Start of RECORDS FOR THE TASK

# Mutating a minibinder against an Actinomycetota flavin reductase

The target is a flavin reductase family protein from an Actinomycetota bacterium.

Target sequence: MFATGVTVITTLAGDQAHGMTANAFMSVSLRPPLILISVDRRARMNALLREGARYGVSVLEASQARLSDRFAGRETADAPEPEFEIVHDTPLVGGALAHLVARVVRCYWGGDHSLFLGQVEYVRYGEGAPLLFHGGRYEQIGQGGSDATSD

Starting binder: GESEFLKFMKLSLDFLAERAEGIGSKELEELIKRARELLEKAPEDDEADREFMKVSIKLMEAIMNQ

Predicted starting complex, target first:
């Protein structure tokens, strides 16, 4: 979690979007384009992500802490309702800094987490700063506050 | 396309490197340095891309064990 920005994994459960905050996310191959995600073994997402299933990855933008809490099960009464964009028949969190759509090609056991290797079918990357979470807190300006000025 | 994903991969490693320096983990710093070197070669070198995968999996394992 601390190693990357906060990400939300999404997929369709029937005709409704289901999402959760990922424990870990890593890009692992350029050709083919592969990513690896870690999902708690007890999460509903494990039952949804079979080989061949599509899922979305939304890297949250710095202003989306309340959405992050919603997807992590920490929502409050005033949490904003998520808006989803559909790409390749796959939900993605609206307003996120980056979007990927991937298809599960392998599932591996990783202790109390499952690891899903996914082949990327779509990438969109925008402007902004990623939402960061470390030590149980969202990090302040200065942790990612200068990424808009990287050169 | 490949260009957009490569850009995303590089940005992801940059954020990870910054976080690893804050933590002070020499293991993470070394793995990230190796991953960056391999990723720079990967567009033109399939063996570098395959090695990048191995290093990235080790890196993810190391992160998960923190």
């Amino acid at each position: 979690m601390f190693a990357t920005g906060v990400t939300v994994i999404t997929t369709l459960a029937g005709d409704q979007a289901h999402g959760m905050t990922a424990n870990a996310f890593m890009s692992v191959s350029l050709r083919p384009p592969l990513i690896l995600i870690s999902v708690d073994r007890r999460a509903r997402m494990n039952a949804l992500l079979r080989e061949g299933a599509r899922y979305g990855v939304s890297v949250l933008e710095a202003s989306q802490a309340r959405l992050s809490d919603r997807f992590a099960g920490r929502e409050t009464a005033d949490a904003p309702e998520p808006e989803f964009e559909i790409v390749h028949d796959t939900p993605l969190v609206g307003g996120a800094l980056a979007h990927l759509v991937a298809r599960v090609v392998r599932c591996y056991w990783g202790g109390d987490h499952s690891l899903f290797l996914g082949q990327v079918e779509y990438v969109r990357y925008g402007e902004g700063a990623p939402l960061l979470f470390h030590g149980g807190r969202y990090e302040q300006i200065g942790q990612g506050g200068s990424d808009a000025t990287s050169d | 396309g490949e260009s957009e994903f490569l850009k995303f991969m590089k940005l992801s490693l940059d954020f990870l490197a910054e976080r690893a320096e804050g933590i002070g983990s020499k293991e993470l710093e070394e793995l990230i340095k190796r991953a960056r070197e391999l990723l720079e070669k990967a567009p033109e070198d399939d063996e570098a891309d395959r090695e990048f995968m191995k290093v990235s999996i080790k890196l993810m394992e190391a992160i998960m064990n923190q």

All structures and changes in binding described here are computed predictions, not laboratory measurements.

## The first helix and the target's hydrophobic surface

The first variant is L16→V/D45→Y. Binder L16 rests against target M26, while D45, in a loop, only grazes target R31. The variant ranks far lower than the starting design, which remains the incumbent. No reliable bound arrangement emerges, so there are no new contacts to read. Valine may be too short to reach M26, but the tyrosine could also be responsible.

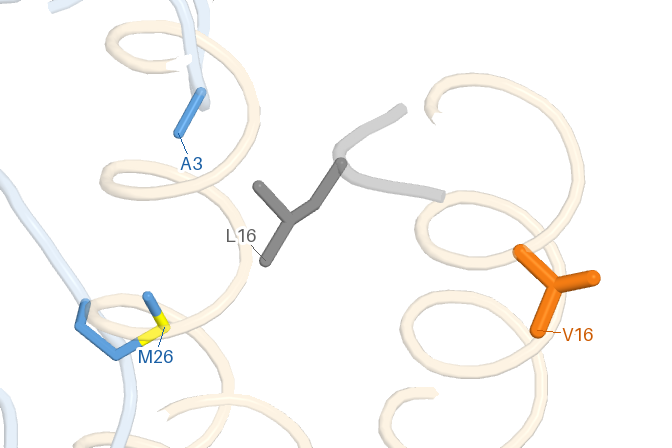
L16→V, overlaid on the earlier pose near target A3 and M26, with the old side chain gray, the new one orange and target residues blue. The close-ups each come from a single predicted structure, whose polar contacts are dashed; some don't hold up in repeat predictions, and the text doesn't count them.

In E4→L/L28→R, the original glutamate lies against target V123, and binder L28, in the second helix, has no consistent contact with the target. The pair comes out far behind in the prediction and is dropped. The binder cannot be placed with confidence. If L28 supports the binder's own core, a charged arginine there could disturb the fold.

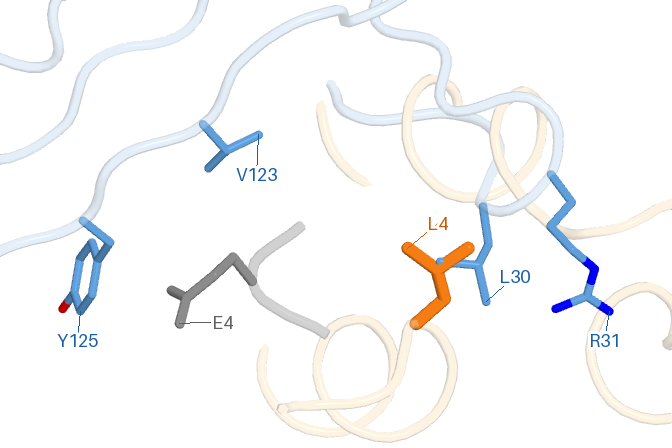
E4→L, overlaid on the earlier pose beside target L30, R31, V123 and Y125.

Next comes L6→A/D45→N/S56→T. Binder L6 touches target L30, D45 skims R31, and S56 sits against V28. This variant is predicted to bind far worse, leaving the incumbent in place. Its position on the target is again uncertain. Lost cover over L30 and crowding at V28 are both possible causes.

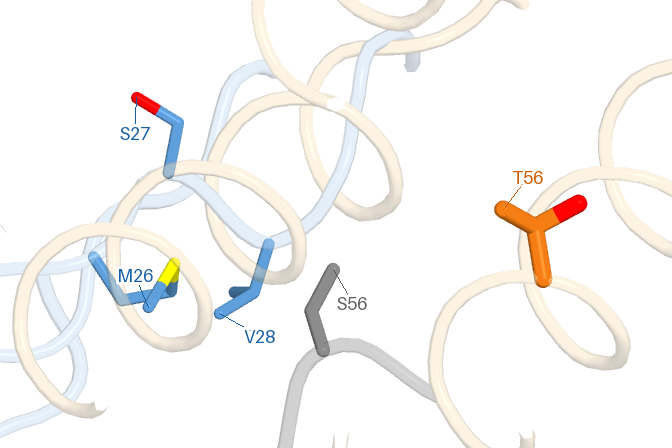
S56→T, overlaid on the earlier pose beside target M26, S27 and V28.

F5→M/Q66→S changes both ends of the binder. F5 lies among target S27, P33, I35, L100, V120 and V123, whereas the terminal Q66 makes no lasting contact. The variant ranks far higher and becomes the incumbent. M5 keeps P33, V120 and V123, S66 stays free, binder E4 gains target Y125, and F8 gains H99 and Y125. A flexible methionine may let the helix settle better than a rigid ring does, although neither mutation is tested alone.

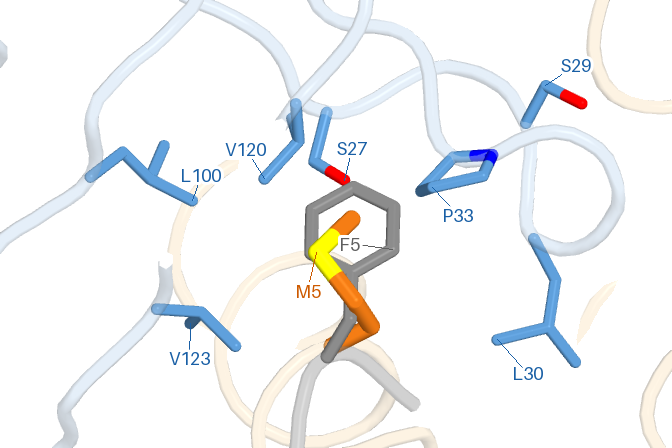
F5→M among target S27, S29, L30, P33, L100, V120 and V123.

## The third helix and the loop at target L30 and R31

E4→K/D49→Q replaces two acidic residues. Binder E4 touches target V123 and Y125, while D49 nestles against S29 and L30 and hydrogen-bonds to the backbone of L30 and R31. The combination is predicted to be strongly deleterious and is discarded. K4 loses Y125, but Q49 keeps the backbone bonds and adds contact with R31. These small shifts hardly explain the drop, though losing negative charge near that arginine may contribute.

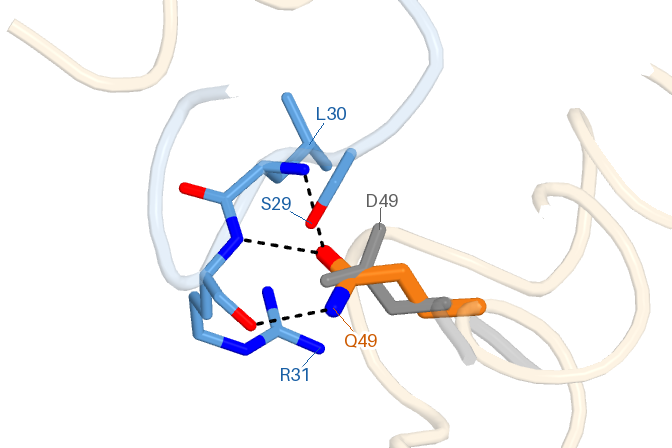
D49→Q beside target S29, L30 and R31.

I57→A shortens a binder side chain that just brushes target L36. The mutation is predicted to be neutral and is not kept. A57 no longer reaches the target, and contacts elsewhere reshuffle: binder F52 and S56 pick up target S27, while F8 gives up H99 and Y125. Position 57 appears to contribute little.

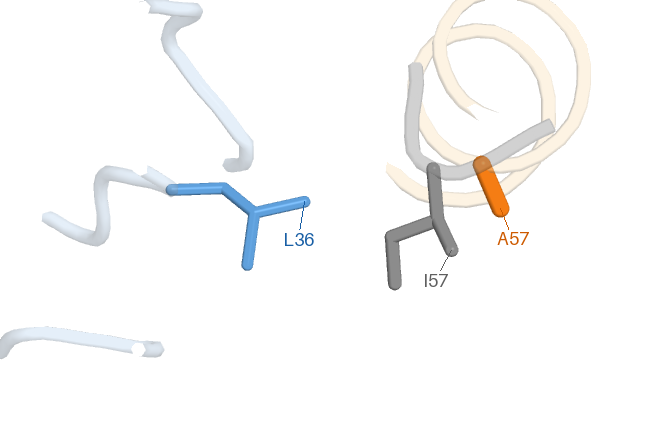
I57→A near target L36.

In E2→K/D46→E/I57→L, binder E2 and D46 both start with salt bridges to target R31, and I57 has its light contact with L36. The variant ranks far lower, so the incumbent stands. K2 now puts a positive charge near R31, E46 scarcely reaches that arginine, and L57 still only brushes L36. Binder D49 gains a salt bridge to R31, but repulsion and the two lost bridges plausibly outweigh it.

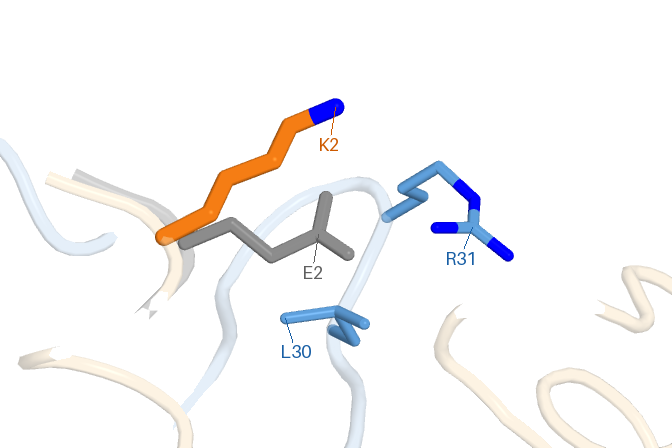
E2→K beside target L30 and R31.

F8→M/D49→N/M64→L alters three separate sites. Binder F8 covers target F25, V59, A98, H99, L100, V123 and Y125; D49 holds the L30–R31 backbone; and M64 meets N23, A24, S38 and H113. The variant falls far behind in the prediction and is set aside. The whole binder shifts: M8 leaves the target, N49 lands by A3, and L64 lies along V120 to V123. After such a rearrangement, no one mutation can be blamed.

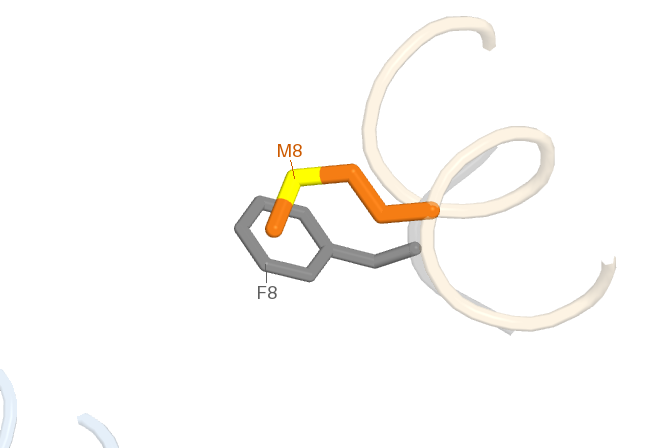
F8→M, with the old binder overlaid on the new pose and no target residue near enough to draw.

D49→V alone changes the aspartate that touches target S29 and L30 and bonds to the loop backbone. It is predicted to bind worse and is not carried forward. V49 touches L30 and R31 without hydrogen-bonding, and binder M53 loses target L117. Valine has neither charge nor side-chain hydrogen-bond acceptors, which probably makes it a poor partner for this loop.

End of RECORDS FOR THE TASK

_YOUR INSTRUCTIONS_
Among the records above, find each line holding "variant" and list it.

_SOLUTION TO THE EXERCISE_
The first variant is L16→V/D45→Y. Binder L16 rests against target M26, while D45, in a loop, only grazes target R31. The variant ranks far lower than the starting design, which remains the incumbent. No reliable bound arrangement emerges, so there are no new contacts to read. Valine may be too short to reach M26, but the tyrosine could also be responsible.
Next comes L6→A/D45→N/S56→T. Binder L6 touches target L30, D45 skims R31, and S56 sits against V28. This variant is predicted to bind far worse, leaving the incumbent in place. Its position on the target is again uncertain. Lost cover over L30 and crowding at V28 are both possible causes.
F5→M/Q66→S changes both ends of the binder. F5 lies among target S27, P33, I35, L100, V120 and V123, whereas the terminal Q66 makes no lasting contact. The variant ranks far higher and becomes the incumbent. M5 keeps P33, V120 and V123, S66 stays free, binder E4 gains target Y125, and F8 gains H99 and Y125. A flexible methionine may let the helix settle better than a rigid ring does, although neither mutation is tested alone.
In E2→K/D46→E/I57→L, binder E2 and D46 both start with salt bridges to target R31, and I57 has its light contact with L36. The variant ranks far lower, so the incumbent stands. K2 now puts a positive charge near R31, E46 scarcely reaches that arginine, and L57 still only brushes L36. Binder D49 gains a salt bridge to R31, but repulsion and the two lost bridges plausibly outweigh it.
F8→M/D49→N/M64→L alters three separate sites. Binder F8 covers target F25, V59, A98, H99, L100, V123 and Y125; D49 holds the L30–R31 backbone; and M64 meets N23, A24, S38 and H113. The variant falls far behind in the prediction and is set aside. The whole binder shifts: M8 leaves the target, N49 lands by A3, and L64 lies along V120 to V123. After such a rearrangement, no one mutation can be blamed.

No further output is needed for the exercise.